Share Files With a Fist Bump: Wi-R Confines Signal to a User’s Body

Ixana, a specialist in human-computer interfaces with distributed computing, recently developed Wi-R, a communications protocol that turns the human body into a medium through which information can travel. As the popularity of wearable electronics increases, more devices need a high-speed, power-efficient communication protocol to operate. Wi-R aims to shake up how devices talk to each other.

 

The Wi-R protocol offers several advantages compared to traditional communication techniques, especially in the field of wearable devices. Image used courtesy of Ixana

 

The platform, built to create a “wire-like wireless” channel on the user, offers unique advantages compared to other protocols like Bluetooth and NFC, boasting energy efficiency improvements and offering a new layer of security for wearables.

While it likely won’t replace radiative communication any time soon, the technology has the potential to carve out its own niche in the consumer electronics industry. This article gives an overview of the Wi-R platform to help engineers understand its strengths and weaknesses and where they may benefit by including it in their designs.

 

What Is Wi-R?

One of the primary differences between Wi-R and other wireless protocols is how information is sent and received. Traditionally, wireless electronics rely on radiative power transfer, usually in the form of radio frequency (RF) waves. While RF is a well-known design area for good reason, it does pose some disadvantages for short-range communication.
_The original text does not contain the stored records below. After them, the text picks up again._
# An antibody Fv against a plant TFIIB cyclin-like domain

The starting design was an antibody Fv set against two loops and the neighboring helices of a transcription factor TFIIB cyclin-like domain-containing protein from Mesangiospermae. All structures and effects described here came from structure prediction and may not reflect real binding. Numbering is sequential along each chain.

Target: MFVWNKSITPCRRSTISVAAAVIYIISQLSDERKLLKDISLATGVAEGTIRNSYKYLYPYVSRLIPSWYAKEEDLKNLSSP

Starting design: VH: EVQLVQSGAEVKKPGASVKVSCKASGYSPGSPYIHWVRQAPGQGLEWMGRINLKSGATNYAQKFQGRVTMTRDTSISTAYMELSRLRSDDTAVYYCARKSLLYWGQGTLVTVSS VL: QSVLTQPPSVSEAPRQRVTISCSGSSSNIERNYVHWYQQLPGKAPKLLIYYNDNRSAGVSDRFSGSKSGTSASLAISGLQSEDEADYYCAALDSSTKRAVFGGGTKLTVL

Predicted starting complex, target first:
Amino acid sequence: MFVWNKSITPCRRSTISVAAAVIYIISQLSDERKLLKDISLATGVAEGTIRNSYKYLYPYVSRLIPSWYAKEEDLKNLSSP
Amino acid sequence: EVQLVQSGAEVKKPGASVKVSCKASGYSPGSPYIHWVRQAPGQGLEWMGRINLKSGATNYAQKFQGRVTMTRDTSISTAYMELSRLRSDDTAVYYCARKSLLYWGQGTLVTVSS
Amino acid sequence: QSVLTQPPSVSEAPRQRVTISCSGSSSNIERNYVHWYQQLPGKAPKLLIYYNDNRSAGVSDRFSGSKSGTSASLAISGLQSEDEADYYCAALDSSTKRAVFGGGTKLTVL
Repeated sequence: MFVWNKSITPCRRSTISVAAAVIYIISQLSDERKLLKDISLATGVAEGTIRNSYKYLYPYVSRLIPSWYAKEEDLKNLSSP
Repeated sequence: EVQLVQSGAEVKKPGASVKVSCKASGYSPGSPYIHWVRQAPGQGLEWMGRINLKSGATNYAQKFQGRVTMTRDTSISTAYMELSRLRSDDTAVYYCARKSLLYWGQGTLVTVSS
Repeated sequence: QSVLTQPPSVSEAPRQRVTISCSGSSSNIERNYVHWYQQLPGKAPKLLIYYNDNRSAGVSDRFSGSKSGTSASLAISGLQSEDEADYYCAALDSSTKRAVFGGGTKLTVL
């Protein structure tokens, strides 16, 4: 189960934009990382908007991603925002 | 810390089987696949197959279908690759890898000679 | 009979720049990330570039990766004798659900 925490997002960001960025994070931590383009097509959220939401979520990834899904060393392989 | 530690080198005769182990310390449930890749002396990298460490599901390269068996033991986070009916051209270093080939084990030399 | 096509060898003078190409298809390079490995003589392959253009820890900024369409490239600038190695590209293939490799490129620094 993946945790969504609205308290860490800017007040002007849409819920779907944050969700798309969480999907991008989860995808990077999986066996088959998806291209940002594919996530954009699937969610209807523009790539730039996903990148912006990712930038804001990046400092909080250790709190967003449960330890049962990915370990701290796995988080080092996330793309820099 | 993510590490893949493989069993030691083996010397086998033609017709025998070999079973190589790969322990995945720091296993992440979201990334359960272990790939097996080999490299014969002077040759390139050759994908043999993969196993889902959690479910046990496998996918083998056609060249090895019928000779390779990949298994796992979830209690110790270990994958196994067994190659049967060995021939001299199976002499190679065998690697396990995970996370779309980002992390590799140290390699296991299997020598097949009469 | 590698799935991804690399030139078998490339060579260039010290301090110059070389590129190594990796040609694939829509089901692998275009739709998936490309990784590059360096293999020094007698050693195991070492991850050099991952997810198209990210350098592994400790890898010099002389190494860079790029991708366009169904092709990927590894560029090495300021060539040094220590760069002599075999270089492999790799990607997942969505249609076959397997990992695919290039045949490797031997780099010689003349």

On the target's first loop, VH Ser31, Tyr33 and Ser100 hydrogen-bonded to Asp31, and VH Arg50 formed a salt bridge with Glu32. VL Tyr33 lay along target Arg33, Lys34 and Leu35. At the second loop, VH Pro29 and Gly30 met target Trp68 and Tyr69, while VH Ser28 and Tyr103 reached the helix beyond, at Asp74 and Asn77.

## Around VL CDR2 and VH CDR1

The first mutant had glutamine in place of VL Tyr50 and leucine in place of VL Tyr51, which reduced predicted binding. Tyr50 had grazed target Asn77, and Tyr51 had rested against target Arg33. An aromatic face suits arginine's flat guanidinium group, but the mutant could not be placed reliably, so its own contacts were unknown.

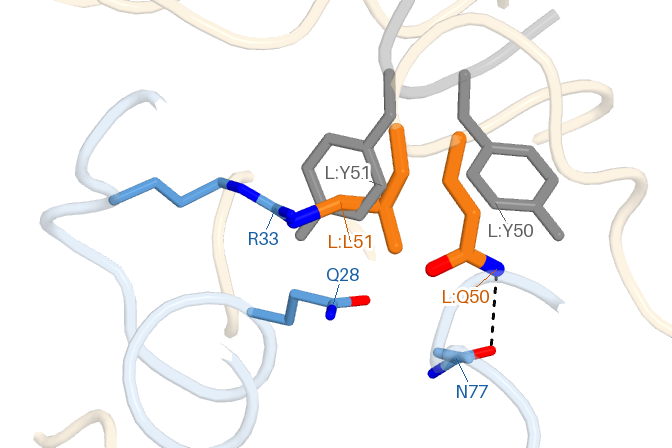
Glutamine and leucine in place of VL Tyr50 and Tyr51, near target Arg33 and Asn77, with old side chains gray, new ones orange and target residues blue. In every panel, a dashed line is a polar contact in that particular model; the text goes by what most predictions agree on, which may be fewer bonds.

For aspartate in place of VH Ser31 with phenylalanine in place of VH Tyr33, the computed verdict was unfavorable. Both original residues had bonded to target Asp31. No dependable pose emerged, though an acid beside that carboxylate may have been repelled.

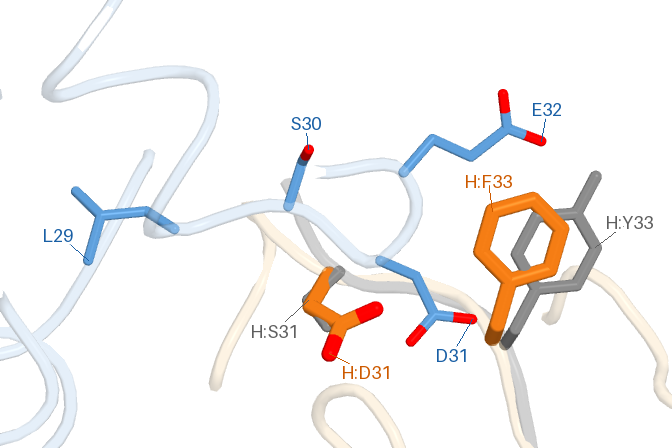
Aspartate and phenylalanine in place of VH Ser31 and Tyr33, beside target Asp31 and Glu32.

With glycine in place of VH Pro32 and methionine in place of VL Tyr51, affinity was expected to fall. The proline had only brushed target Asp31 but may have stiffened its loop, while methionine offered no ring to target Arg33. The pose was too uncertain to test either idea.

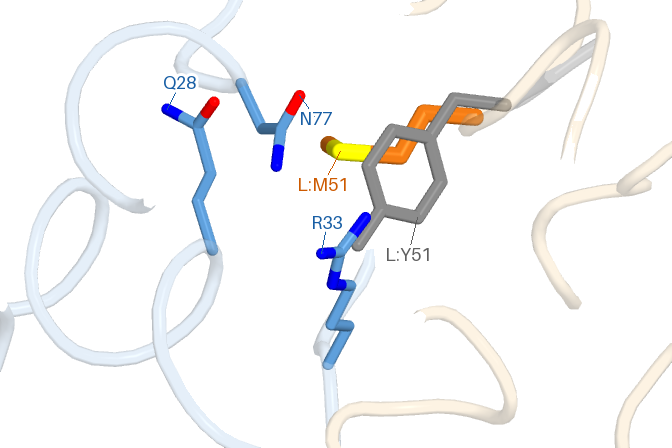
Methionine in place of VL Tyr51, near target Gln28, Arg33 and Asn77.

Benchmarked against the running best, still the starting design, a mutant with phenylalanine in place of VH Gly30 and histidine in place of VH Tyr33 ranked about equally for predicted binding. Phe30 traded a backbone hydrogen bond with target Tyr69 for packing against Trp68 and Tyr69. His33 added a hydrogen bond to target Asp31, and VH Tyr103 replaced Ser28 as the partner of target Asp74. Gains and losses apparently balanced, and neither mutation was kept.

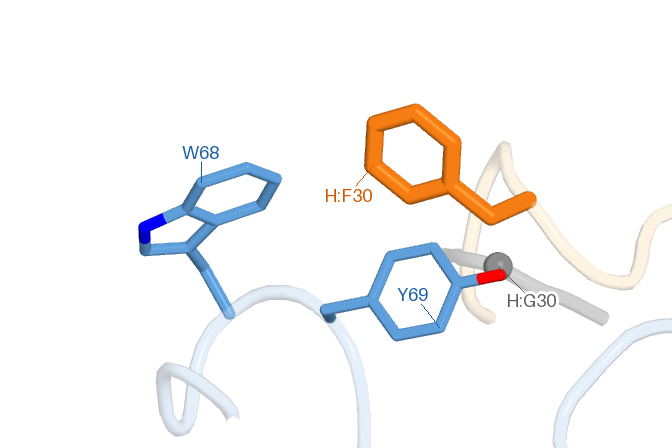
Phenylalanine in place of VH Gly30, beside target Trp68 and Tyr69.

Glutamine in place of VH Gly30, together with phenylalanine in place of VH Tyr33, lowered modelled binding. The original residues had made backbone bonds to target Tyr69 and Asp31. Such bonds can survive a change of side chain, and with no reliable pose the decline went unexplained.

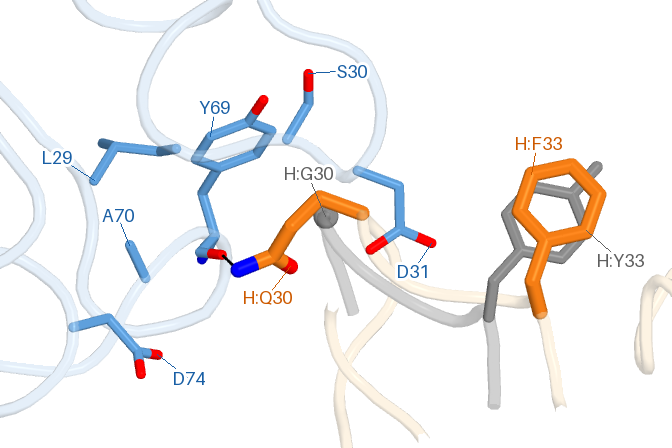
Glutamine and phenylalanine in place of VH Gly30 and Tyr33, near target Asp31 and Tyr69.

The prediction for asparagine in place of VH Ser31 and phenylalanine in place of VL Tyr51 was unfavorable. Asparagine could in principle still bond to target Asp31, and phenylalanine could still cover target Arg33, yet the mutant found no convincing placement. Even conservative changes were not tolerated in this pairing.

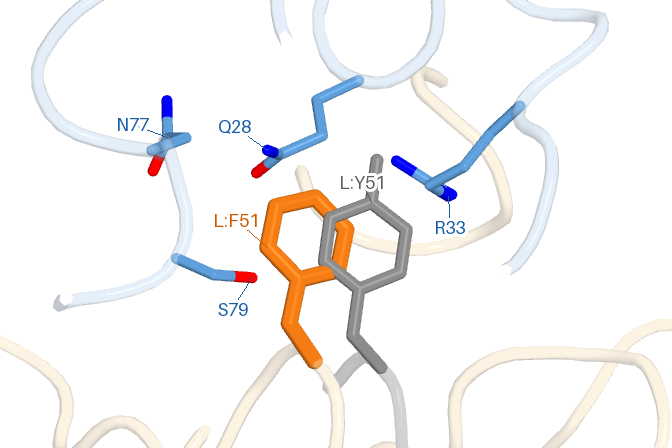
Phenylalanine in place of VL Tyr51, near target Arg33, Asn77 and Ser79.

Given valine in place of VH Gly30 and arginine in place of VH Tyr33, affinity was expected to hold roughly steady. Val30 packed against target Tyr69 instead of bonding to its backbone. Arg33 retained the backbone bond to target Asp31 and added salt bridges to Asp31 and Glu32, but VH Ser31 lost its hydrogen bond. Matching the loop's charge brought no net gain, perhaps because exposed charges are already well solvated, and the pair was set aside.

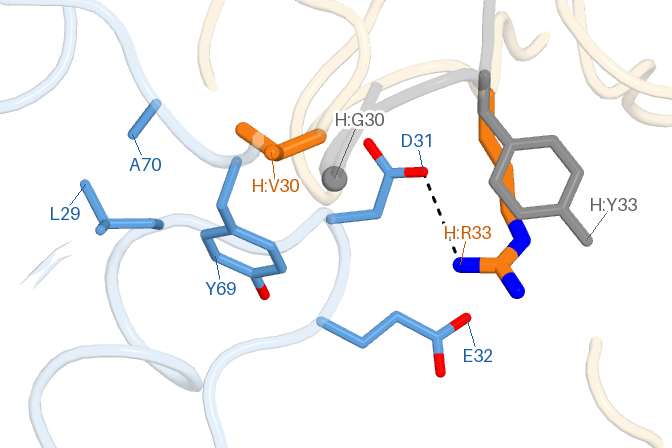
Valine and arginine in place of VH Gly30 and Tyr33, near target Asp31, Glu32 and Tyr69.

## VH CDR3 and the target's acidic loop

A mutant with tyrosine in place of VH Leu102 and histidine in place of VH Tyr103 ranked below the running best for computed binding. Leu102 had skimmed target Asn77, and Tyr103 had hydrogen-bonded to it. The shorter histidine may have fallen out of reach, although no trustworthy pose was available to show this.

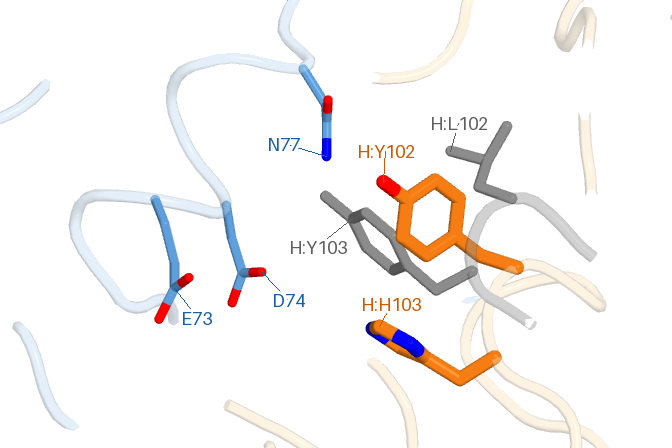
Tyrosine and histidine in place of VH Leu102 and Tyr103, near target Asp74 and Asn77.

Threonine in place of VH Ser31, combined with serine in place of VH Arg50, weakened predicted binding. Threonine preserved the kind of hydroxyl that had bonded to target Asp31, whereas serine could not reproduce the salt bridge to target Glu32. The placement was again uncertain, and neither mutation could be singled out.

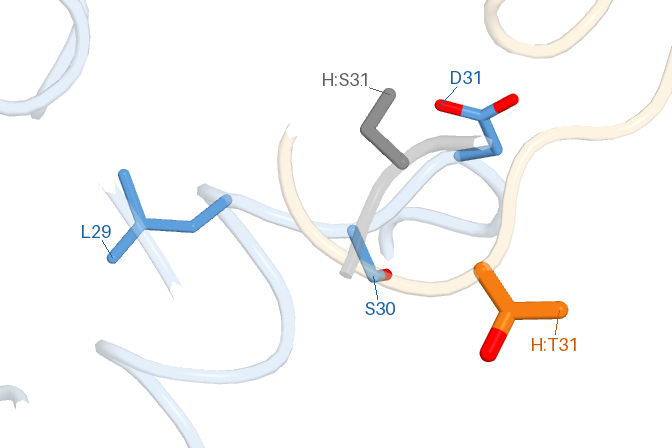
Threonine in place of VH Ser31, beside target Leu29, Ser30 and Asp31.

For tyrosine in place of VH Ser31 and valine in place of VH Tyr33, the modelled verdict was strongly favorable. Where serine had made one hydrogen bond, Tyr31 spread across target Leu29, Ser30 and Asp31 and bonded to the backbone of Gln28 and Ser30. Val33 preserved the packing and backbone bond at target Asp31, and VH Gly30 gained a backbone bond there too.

In general, a wireless link needs to be established in various directions, and as such, power must be radiated and received in all directions for an RF system. This inherently creates power losses because radiated power is wasted by being sent where it isn’t used. In addition, the increased range and low directivity of RF-based communication can create security concerns, as information can be readily monitored at long distances from the user.

 

The EQS fields of Wi-R ensure that signal is only produced around the user, improving power efficiency and security. Image used courtesy of Ixana

 

Wi-R, on the other hand, does not rely on radiation to accomplish communication. Much how like NFC or wireless charging can use magnetic fields to transfer power, Wi-R uses electric fields (Electro-Quasistatic Fields (EQS), to be exact) to transfer information. For a medium like air, EQS fields have no way of traveling. However, by placing a conductor, such as the human body, near or in contact with the source, the EQS fields create a “bubble” around the user, protecting their information and creating a new communication channel.

 

Your Own Personal Bubble

It’s important to note that the human body is not acting as an antenna since little power is being sent away from the body. Preliminary results from Ixana show that the range of Wi-R moving away from the body is only 10 cm, but up to 5 m when moving along the body.

 

The table summarizes the advantages of Wi-R compared to traditional communications protocols in the case of on-body communication. Image used courtesy of Ixana

 

Confining power to only the body’s surface greatly increases the efficiency of Wi-R, expending less than 1 nJ/b, with that number expected to decrease. The most recent Wi-R device, Ixana's YR11 chip, supports data rates up to 1 Mbps and a center frequency of 1–20 MHz.

Beyond on-body communication, Wi-R has the potential to enhance human-to-human interaction, with Ixana hoping to allow communication via touch, such as sharing files with a fist bump. Other concepts, such as pairing-free devices, AI and AR, and health monitoring, have also been proposed, but the technology is still too young to evaluate fully.

 

Wi-R or Wireless?

While it’s too early to say whether or not Wi-R will meet all the goals Ixana has set out for it, the technology is certainly unique and gives designers a new, much-needed option for the future of smart devices. This becomes especially true for Metaverse applications, which require high-level integration of response for on-body devices.

 

The Wi-R protocol can accomplish extremely efficient communication, which is of utmost importance for small wearable devices. Image used courtesy of Ixana

 

Ixana has already begun looking beyond the YR11, aiming for an even higher data rate of up to 20 Mbps, all the while keeping energy efficiency low. In addition, Ixana has released development kits to allow designers to experiment with Wi-R with their smartphone, pairing-free headphones, or an AR camera/headphone kit.

Regardless of the potential popularity of Wi-R among other communication technologies, the new avenue for human-computer interaction is exciting for both designers and users. Intuitive and seamless integration is always a benefit for smart devices, and Wi-R seems to be able to provide just that.